## Task item
Transcribe verbatim every line from the line containing "E69D near target" to the end of the entries, including both endpoints. Output nothing beyond those lines.
-.-.-
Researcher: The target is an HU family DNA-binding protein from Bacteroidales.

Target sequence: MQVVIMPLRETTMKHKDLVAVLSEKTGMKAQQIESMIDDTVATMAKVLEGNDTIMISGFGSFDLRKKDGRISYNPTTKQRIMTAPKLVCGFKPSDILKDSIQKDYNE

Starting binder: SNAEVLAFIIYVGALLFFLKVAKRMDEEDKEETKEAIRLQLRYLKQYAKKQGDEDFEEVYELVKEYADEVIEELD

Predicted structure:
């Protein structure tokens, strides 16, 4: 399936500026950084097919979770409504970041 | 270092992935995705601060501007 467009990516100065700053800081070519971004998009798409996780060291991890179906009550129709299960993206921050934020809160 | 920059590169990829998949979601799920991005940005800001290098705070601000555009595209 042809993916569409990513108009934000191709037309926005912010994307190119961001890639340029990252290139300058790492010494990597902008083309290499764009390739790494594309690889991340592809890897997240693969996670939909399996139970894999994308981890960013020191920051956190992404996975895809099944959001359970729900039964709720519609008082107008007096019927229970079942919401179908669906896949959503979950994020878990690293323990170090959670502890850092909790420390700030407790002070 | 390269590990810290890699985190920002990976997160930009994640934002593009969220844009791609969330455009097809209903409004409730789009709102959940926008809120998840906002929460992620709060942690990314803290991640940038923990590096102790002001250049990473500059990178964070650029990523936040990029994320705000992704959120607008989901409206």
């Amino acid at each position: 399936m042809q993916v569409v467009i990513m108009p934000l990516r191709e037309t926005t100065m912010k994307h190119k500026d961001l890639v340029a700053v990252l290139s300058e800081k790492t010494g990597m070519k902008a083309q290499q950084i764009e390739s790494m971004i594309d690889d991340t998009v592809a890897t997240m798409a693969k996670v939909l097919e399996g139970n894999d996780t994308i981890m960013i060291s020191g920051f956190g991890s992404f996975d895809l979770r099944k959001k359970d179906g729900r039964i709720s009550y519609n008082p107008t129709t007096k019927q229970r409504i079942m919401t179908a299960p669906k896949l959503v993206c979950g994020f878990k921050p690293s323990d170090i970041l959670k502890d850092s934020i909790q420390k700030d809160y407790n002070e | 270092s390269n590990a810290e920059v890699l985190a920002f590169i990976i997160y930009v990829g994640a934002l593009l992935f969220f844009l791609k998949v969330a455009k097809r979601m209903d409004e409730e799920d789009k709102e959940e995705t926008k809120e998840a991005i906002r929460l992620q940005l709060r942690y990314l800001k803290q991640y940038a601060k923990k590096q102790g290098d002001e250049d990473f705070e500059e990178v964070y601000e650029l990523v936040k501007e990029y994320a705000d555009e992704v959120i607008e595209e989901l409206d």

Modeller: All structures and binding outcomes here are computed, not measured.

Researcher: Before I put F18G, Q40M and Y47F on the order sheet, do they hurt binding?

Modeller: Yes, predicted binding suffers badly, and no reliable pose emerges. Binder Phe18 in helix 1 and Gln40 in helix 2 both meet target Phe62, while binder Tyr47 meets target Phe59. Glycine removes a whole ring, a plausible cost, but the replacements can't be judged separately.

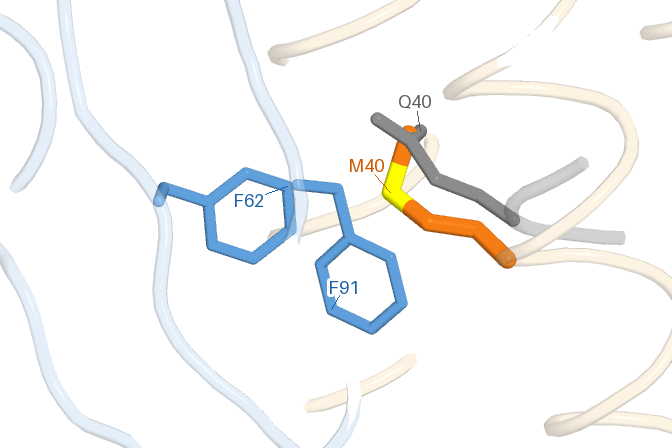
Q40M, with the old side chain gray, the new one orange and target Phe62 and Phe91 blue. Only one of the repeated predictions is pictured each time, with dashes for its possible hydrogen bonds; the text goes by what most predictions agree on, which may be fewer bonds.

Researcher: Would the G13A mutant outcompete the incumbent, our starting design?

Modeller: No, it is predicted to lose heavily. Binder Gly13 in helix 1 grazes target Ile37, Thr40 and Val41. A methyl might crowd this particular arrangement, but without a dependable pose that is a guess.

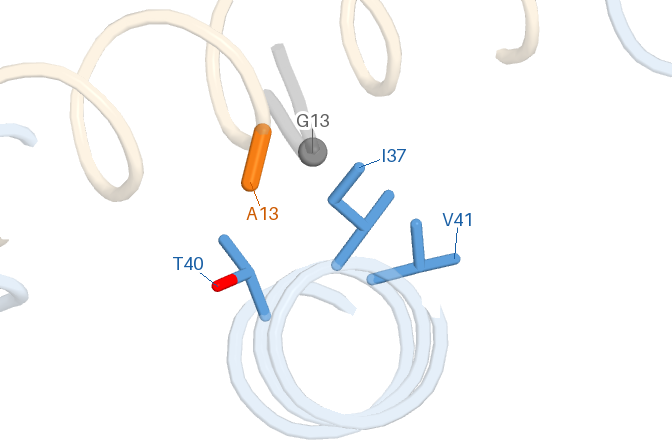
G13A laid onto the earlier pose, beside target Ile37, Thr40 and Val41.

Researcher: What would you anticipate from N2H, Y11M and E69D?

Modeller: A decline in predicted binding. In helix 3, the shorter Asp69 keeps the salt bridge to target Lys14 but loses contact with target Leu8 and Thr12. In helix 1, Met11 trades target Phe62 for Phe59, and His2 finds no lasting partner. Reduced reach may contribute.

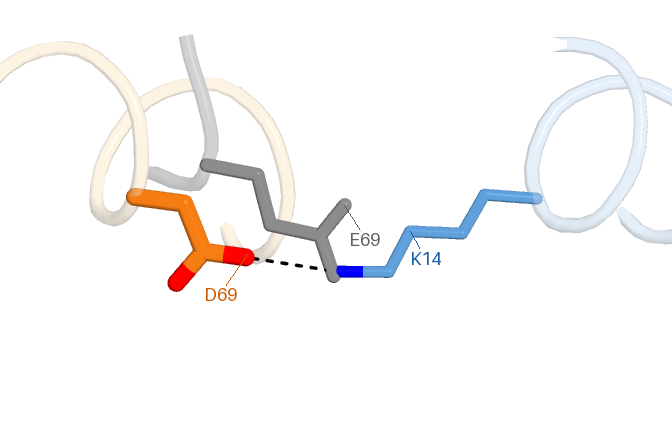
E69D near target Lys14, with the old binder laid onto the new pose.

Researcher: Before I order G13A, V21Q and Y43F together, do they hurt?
-.-.-
## Result
E69D near target Lys14, with the old binder laid onto the new pose.

Researcher: Before I order G13A, V21Q and Y43F together, do they hurt?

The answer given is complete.